Inflation forecast to peak at 4% in September, which is the month in which CPI feeds into the state pension triple lock. Fixed mortgage rates may rise a touch from this rate cut. A rate cut was already baked into OBR forecasts, so today’s decision doesn’t help the chancellor fill the hole in the nation’s finances. With only one more interest rate decision before the Budget, Rachel Reeves probably can’t expect a windfall from lower interest rates.

 Laith Khalaf, head of investment analysis at AJ Bell, comments on the Bank of England’s August Monetary Policy Report: “An interest rate cut doesn’t help Rachel Reeves with the black hole in the country’s finances because it was already baked into the OBR’s economic forecast in March. There’s now probably only one interest rate decision before the Budget where a cut could provide a windfall for the chancellor, and markets are pricing in very little chance of any action from the Bank of England in September.

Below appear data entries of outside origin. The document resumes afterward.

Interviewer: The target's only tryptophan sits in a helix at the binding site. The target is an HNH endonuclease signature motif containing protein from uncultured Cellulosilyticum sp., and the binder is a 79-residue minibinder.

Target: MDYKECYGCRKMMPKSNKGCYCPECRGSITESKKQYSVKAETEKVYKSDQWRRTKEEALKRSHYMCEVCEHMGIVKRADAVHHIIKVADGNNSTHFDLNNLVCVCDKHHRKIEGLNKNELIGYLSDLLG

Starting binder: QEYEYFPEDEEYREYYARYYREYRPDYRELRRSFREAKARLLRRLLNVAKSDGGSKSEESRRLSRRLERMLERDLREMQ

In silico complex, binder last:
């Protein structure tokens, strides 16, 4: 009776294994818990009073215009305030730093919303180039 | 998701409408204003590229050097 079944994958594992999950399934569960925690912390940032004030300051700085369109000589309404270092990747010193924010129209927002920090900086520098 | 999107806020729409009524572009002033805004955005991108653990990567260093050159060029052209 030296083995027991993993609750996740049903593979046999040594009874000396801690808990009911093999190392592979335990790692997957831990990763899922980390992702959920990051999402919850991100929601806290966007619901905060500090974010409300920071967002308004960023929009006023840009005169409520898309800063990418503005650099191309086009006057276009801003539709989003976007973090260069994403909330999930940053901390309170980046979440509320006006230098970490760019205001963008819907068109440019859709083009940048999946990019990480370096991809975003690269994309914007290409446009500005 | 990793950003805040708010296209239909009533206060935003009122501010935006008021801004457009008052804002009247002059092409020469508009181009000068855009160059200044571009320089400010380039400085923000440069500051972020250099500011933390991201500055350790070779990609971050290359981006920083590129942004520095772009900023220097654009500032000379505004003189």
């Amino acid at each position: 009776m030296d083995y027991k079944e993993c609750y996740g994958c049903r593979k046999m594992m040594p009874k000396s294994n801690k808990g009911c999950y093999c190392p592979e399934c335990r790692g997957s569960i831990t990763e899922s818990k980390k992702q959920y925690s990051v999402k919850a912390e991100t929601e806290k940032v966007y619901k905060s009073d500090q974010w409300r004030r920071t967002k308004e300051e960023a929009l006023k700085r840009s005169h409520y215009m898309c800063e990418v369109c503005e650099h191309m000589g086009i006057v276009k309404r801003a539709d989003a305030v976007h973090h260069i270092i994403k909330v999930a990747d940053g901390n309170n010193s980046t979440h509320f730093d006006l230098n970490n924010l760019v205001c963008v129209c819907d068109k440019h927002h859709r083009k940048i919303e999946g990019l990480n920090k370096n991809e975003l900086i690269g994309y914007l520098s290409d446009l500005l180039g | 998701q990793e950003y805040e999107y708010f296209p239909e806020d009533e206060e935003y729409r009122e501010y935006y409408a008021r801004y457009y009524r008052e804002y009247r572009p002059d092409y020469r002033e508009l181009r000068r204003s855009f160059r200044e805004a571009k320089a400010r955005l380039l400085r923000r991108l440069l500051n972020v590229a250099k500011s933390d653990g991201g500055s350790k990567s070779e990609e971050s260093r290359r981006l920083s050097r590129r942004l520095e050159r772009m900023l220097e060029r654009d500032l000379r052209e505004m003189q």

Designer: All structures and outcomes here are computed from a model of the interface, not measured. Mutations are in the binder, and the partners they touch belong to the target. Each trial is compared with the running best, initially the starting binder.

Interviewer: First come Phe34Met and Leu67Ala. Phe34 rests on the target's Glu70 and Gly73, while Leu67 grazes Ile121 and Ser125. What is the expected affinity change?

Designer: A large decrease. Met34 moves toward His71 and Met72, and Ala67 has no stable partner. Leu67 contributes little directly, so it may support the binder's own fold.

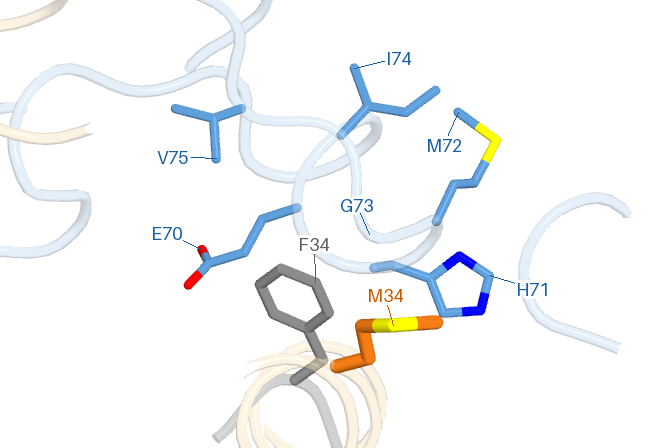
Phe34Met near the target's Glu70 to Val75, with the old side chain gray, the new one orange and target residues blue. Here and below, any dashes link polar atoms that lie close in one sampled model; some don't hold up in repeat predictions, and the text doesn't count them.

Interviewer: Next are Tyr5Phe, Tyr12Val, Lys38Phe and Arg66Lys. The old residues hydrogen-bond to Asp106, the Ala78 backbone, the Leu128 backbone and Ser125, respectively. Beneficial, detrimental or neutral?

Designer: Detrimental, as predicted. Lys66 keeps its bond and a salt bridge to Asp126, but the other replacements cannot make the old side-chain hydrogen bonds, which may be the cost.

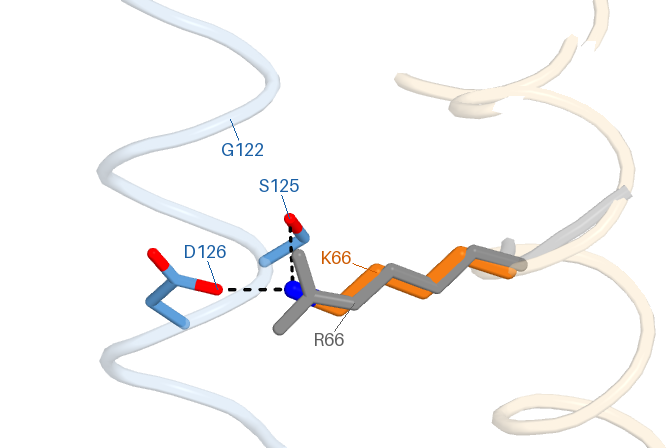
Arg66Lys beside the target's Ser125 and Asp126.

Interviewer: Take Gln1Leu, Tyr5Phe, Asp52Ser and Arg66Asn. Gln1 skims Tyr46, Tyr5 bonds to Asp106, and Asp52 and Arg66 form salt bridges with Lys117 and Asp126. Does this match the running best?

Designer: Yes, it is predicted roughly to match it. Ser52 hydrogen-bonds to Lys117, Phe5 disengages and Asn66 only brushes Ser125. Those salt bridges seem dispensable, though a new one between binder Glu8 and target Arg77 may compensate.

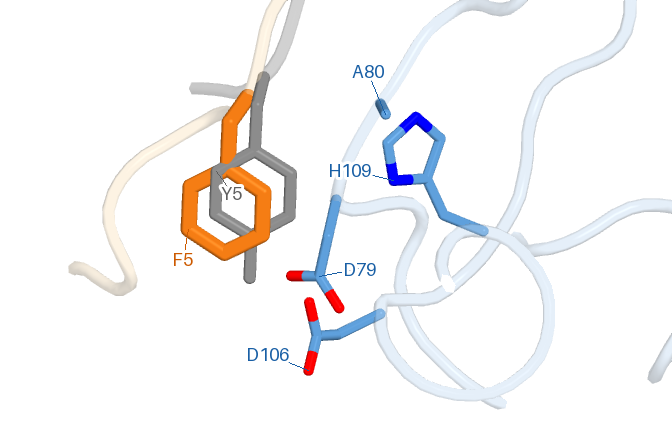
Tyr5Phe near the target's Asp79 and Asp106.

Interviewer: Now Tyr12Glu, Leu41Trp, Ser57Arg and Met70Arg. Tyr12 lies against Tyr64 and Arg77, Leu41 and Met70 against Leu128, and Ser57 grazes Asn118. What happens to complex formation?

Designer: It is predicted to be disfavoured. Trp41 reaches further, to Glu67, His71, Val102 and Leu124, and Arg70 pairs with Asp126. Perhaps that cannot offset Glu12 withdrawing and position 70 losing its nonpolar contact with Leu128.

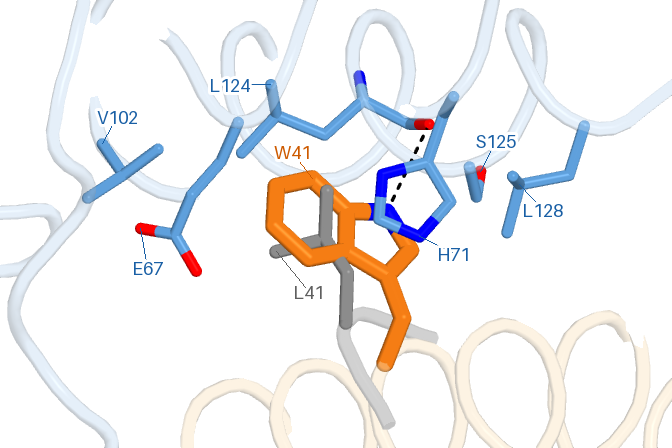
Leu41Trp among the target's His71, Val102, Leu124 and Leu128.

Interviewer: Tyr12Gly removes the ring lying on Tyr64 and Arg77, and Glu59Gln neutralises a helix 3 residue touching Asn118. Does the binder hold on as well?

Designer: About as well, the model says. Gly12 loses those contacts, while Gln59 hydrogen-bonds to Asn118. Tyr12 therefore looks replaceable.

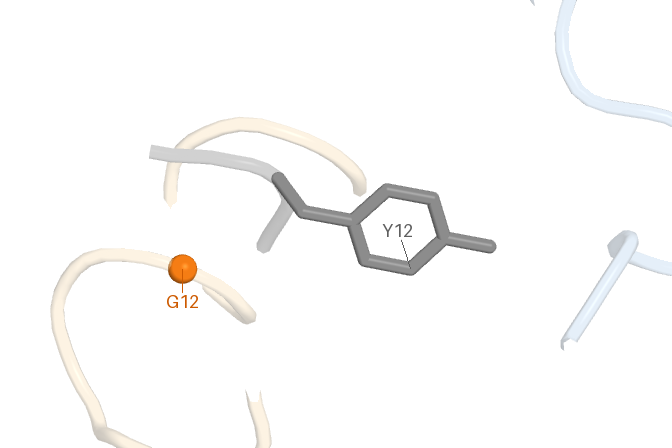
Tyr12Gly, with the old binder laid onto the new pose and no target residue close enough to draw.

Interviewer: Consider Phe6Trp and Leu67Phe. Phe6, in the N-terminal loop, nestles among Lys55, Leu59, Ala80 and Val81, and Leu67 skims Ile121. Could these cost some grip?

 “The cut in interest rates also won’t move fixed rate mortgages down that much, again because it was already baked into prices. If anything today’s decision may push new fixed mortgage offers up a touch because so many of the rate-setting committee voted to keep rates on hold. Variable mortgages pegged to the base rate will of course fall on the back of this decision. Going forward things are looking brighter for mortgage borrowers, with base rate expected to fall to 3.5% by the middle of next year, but the market may be reassessing that prognosis as we speak.

 “The Bank of England thinks inflationary risks have picked up in recent months and as a result the gradual and careful approach to interest rate cuts still prevails. But the fact there are so many hawks on the rate-setting committee will give markets pause for thought on how quickly interest rates will descend from here. That said, based on current interest rate expectations, CPI is still forecast to fall to 2% in the medium term, which provides some reassurance to the market that its existing pricing isn’t too wide of the mark.

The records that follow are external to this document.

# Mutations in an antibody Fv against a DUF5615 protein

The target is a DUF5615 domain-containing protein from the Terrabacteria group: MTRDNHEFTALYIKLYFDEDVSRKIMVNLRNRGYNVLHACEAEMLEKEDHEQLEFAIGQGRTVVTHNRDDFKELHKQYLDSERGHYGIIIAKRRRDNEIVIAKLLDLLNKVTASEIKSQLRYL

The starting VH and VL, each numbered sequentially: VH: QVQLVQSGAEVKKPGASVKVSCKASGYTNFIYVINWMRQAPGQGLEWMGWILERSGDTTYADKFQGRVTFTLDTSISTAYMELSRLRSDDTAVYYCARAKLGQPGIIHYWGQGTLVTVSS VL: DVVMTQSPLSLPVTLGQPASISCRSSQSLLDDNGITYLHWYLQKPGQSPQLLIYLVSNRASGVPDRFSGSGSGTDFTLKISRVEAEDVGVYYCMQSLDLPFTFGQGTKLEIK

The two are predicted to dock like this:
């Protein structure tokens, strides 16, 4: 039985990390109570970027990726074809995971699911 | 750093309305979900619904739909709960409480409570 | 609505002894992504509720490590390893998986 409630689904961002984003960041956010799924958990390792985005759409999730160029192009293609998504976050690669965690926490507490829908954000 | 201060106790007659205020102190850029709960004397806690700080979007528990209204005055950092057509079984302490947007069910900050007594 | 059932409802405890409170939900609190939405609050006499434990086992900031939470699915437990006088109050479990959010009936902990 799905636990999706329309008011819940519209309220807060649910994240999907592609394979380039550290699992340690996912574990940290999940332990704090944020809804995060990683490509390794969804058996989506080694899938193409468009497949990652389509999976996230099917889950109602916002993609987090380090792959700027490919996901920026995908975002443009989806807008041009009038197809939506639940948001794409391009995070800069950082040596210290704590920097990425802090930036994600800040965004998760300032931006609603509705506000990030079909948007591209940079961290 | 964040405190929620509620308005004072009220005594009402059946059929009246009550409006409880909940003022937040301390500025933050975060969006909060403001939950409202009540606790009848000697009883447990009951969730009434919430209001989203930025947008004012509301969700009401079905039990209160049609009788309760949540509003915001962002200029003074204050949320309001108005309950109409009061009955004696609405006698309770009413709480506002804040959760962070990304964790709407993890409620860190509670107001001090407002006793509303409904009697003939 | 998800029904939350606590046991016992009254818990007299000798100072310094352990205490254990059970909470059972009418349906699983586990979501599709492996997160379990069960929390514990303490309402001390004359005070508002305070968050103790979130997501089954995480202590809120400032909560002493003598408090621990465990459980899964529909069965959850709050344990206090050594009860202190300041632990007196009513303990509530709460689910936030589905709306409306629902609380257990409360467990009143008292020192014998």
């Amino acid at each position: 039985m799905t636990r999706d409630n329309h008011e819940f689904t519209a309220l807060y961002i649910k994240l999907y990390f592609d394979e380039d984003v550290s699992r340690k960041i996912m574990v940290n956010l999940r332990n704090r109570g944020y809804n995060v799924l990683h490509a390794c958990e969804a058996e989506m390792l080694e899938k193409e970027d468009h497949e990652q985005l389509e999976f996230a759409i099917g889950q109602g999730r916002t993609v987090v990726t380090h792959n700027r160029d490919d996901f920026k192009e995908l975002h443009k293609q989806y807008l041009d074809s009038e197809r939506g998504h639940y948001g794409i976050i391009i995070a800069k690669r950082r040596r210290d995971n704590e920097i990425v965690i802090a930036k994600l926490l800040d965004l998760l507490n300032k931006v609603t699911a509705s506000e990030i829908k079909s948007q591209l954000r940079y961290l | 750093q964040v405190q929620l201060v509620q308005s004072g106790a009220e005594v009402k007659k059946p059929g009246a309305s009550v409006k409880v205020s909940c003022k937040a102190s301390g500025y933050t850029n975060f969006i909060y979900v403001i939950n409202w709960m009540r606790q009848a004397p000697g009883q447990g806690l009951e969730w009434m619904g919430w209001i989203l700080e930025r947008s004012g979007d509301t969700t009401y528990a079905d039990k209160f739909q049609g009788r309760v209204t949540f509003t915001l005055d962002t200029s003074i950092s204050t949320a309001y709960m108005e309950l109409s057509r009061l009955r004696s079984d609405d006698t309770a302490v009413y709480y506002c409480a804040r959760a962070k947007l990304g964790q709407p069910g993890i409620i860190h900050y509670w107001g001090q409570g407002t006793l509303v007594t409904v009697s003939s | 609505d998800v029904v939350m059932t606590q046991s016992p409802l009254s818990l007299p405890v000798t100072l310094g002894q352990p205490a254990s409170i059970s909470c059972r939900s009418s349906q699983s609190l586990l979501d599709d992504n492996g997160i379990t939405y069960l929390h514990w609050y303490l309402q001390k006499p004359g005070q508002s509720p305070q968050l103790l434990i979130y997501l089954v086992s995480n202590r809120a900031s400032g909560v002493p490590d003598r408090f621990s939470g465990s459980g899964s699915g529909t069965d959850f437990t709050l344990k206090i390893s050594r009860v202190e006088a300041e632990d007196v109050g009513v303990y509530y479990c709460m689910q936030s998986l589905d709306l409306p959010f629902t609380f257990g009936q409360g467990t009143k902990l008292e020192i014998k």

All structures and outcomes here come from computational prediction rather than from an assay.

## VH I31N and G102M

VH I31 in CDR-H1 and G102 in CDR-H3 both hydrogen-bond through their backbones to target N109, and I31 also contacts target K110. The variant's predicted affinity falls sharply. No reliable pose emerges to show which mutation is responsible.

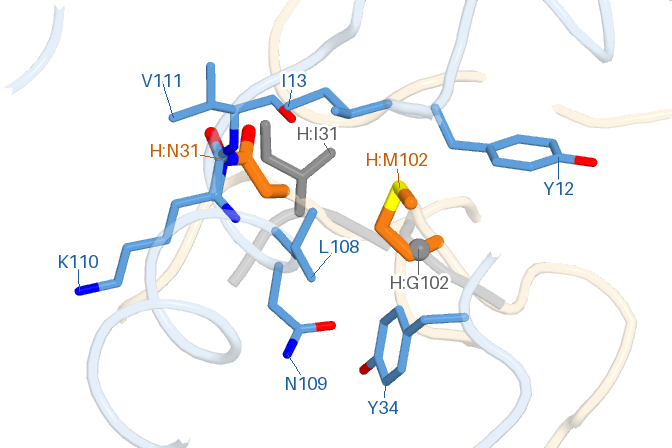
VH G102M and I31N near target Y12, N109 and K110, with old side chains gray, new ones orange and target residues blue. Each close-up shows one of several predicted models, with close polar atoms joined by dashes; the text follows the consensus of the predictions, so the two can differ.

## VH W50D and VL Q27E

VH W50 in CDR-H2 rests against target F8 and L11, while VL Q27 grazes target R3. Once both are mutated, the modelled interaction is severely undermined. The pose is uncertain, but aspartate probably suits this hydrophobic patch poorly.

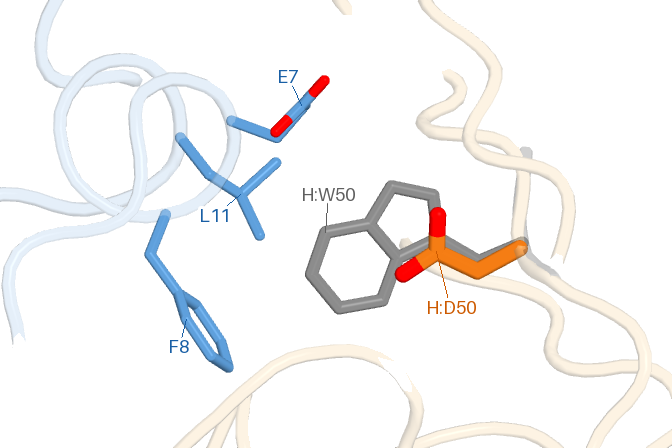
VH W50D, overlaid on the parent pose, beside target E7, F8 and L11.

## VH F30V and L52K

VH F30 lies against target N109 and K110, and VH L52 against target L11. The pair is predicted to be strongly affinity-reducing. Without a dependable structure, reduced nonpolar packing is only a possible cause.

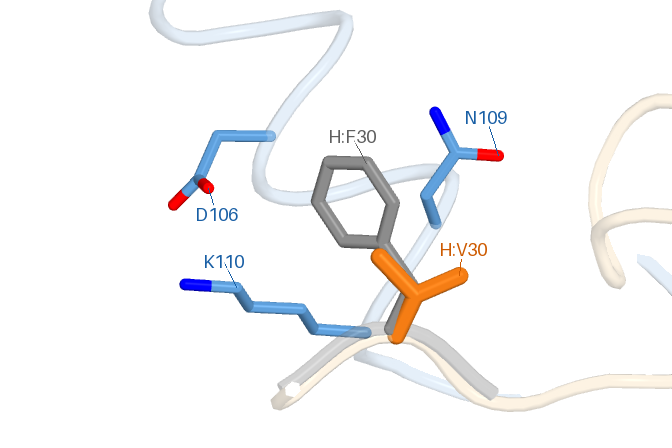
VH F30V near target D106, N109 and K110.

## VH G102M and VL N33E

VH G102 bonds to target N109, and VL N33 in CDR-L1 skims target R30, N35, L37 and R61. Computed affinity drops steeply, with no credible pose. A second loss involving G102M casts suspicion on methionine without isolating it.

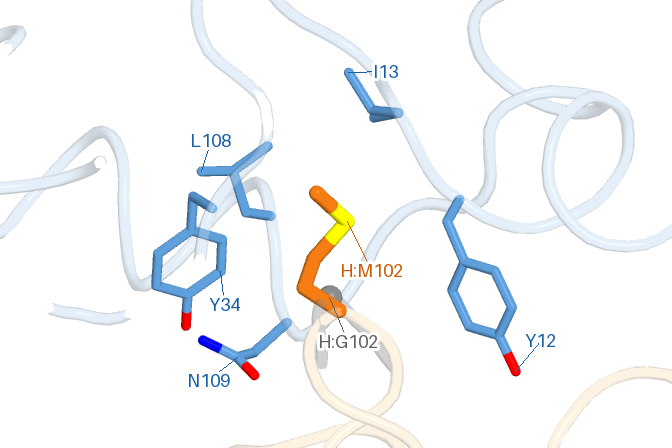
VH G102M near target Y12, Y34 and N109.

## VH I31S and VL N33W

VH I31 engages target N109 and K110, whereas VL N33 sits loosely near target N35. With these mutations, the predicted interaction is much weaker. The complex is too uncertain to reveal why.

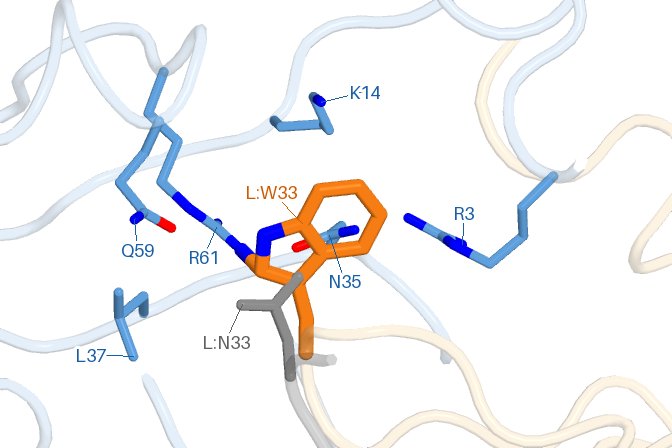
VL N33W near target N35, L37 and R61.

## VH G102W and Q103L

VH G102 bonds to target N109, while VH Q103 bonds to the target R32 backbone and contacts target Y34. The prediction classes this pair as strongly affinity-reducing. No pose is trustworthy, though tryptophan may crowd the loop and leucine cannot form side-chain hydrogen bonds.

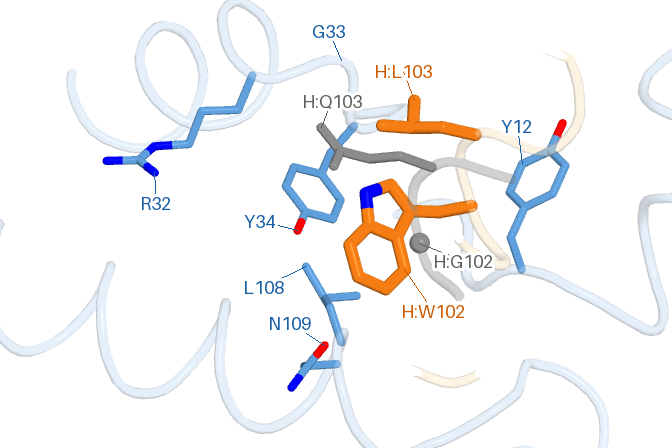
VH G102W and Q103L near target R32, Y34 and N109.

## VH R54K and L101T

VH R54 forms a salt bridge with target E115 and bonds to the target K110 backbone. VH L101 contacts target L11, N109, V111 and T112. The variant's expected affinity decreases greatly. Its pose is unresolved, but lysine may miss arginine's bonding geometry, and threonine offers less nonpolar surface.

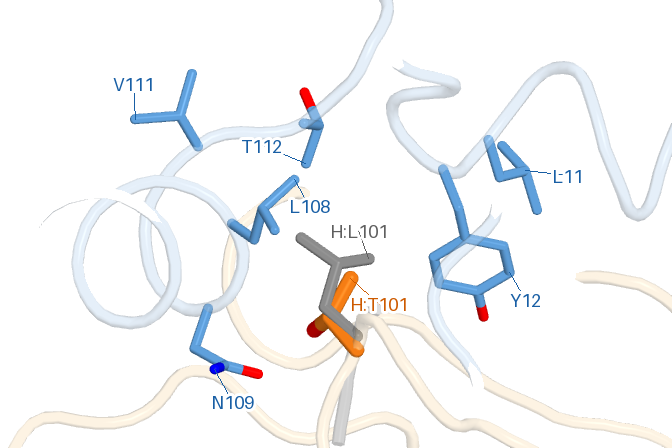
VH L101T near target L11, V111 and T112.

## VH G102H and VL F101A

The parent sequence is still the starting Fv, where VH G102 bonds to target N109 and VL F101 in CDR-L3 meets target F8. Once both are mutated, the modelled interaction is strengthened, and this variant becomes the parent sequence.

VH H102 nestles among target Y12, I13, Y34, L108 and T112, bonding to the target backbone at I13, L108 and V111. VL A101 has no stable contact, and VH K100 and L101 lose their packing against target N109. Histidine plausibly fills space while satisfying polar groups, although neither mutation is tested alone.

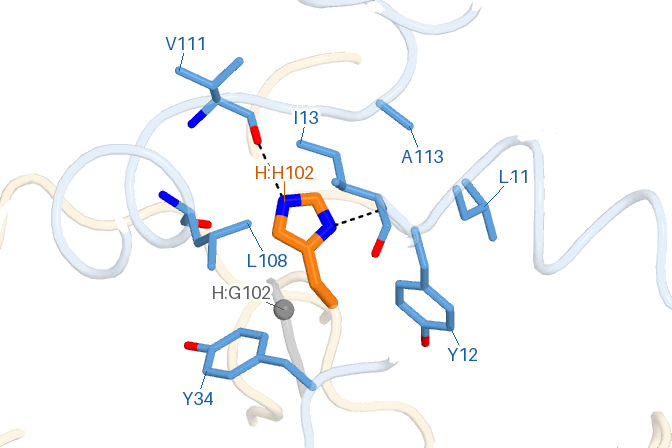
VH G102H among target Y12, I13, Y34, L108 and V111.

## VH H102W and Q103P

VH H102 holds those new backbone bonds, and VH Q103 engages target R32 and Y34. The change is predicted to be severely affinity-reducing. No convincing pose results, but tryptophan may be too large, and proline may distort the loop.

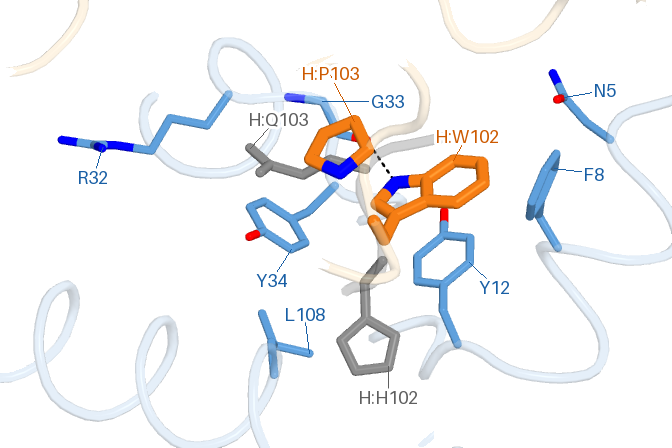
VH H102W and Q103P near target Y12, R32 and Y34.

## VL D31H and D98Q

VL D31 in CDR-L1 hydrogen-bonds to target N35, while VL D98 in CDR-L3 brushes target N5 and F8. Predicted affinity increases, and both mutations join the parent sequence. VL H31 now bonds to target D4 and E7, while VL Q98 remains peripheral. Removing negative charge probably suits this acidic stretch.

 “Pensioners have something to cheer in the latest set of forecasts from the Bank of England, which predict inflation will peak at 4% in September. That’s a favourably timed spike for the calculation of next year’s state pension, which takes the September CPI reading as one of the inputs of the triple lock. It’s possible that wage growth may trump inflation, and pensioners get an even bigger bump in their income. But if the Bank of England is right about inflation, then pensioners can look forward to a rise of at least 4% in their state pension next year. No doubt this will once again raise questions about the fairness of the triple lock, especially against a fiscal backdrop which suggests the chancellor is going to have to stick a shovel into taxpayers’ pockets again in the autumn Budget.”